Quelques heures plus tôt, le chef de la diplomatie espagnole, José Manuel Albares, assurait n’avoir « eu aucune conversation avec aucun représentant nord-américain » ni « reçu aucune plainte » concernant les bases de Rota et Morón, rappelant qu’elles sont utilisées « conjointement avec les États-Unis » et demeurent « sous souveraineté espagnole ».
« Non à la guerre ! », a répondu pour sa part mercredi le Premier ministre espagnol Pedro Sánchez à Donald Trump. « Nous sommes opposés à ce désastre », a-t-il poursuivi dans une allocution, estimant que cette position était partagée par « de nombreux autres gouvernements » et « des millions de citoyens et de citoyennes qui, dans toute l'Europe, en Amérique du Nord et au Moyen-Orient, ne demandent pas pour demain plus de guerre ou plus d'incertitude ». « Nous ne serons pas complices par peur de représailles », a-t-il ajouté.
« Ce n’est pas à Winston Churchill »
Au Royaume-Uni, la pression est tout aussi vive.

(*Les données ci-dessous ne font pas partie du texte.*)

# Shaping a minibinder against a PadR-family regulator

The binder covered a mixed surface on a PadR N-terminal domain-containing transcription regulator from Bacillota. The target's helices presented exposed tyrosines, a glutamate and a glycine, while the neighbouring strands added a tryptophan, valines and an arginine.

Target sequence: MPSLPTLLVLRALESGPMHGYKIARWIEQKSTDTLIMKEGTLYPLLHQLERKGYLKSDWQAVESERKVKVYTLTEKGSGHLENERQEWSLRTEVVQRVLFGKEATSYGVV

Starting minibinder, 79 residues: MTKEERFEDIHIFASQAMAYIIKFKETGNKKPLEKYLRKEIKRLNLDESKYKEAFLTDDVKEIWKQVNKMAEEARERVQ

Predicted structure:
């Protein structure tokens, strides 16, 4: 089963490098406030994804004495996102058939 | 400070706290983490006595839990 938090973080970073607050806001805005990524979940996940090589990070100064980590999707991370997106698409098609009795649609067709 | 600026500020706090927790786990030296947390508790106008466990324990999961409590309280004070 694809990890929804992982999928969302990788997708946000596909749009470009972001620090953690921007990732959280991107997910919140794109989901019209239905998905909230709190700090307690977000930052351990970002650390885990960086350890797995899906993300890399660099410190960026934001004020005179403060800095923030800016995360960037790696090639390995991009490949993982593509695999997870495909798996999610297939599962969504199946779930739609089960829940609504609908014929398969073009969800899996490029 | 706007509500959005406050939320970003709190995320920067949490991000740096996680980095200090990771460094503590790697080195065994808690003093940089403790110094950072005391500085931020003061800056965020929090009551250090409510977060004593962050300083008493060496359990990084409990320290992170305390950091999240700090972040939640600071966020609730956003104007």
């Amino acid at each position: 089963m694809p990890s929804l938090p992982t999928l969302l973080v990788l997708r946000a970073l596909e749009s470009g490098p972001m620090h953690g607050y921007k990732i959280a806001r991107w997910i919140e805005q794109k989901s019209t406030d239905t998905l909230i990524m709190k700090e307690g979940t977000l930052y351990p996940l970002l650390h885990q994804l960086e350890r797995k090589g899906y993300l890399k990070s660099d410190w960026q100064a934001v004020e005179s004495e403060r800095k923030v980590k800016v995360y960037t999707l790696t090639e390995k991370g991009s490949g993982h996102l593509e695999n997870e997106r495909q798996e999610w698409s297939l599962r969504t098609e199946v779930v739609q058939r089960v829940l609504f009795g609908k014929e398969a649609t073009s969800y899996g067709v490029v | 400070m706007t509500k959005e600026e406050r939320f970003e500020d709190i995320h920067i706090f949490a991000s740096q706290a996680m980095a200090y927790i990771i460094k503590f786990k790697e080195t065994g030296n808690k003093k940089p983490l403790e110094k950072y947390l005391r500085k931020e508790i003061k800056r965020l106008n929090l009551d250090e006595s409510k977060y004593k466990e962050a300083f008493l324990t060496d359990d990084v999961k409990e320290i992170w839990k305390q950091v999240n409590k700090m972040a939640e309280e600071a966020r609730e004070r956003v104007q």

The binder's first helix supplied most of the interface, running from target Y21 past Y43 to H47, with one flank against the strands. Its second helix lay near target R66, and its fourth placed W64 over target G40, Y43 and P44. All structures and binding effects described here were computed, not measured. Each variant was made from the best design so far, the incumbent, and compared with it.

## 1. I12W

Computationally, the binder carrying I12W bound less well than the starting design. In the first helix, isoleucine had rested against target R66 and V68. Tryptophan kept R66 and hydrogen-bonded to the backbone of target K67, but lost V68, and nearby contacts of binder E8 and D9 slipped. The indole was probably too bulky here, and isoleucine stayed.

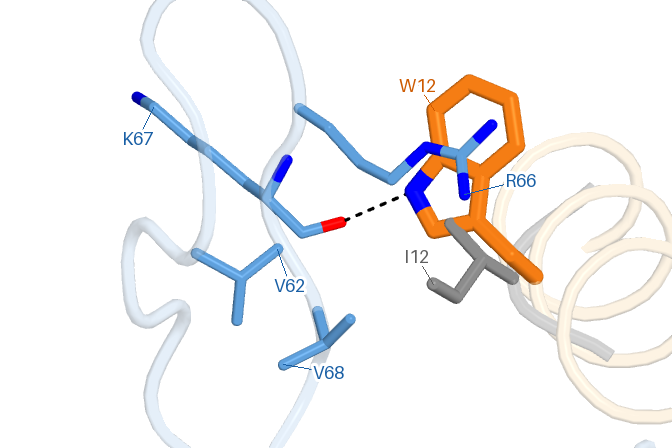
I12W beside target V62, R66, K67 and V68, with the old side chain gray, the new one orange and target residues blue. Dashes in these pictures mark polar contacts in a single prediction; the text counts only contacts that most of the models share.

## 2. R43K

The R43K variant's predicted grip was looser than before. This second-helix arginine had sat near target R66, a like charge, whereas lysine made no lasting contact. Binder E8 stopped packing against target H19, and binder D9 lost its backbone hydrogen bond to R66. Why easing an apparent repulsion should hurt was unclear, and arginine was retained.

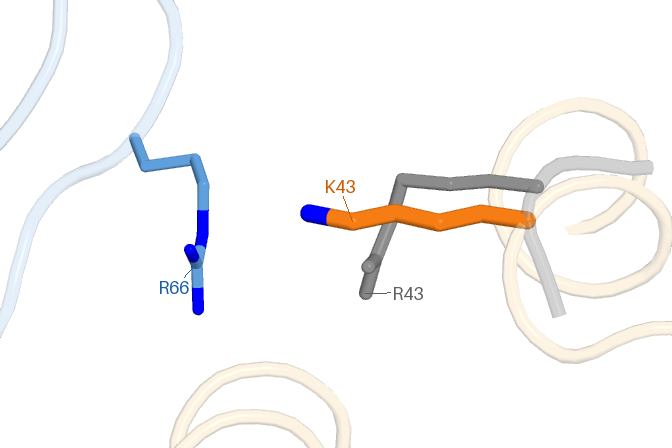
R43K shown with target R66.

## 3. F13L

Donald Trump a vertement critiqué le Premier ministre Keir Starmer, accusé de manquer de soutien dans la guerre au Moyen-Orient. « Ce n’est pas à Winston Churchill que nous avons affaire », a-t-il lancé, se disant « mécontent de Londres ».
Au cœur du différend figure la base stratégique de Diego Garcia, dans l’archipel des Chagos. Londres a d’abord refusé son utilisation pour les frappes contre l’Iran. « Le Royaume-Uni s’est montré très, très peu coopératif », a fulminé le président américain, se disant aussi « très déçu » par Keir Starmer. « C’est très triste de voir que la relation n’est manifestement plus ce qu’elle était », a-t-il déclaré au Sun. Il a également accusé le dirigeant travailliste d’avoir mis « beaucoup trop de temps » à donner son feu vert.
Londres a finalement autorisé l’usage de bases britanniques, dont celle de Fairford, et annoncé l’envoi d’un navire de guerre en Méditerranée orientale. Keir Starmer a toutefois défendu sa ligne au Parlement, affirmant avoir agi dans « l’intérêt national du Royaume-Uni » et soulignant que Washington avait exprimé « son désaccord avec notre décision de ne pas participer aux frappes initiales ».
Au-delà des frictions militaires, les propos de Donald Trump résonnent comme un avertissement économique. Le Royaume-Uni, qui se targuait d’avoir obtenu un traitement plus favorable que d’autres pays dans les discussions commerciales avec Washington, redoute désormais un durcissement. Les investisseurs scrutent l’évolution de cette « relation spéciale » vieille de 250 ans, pilier des échanges financiers et industriels transatlantiques.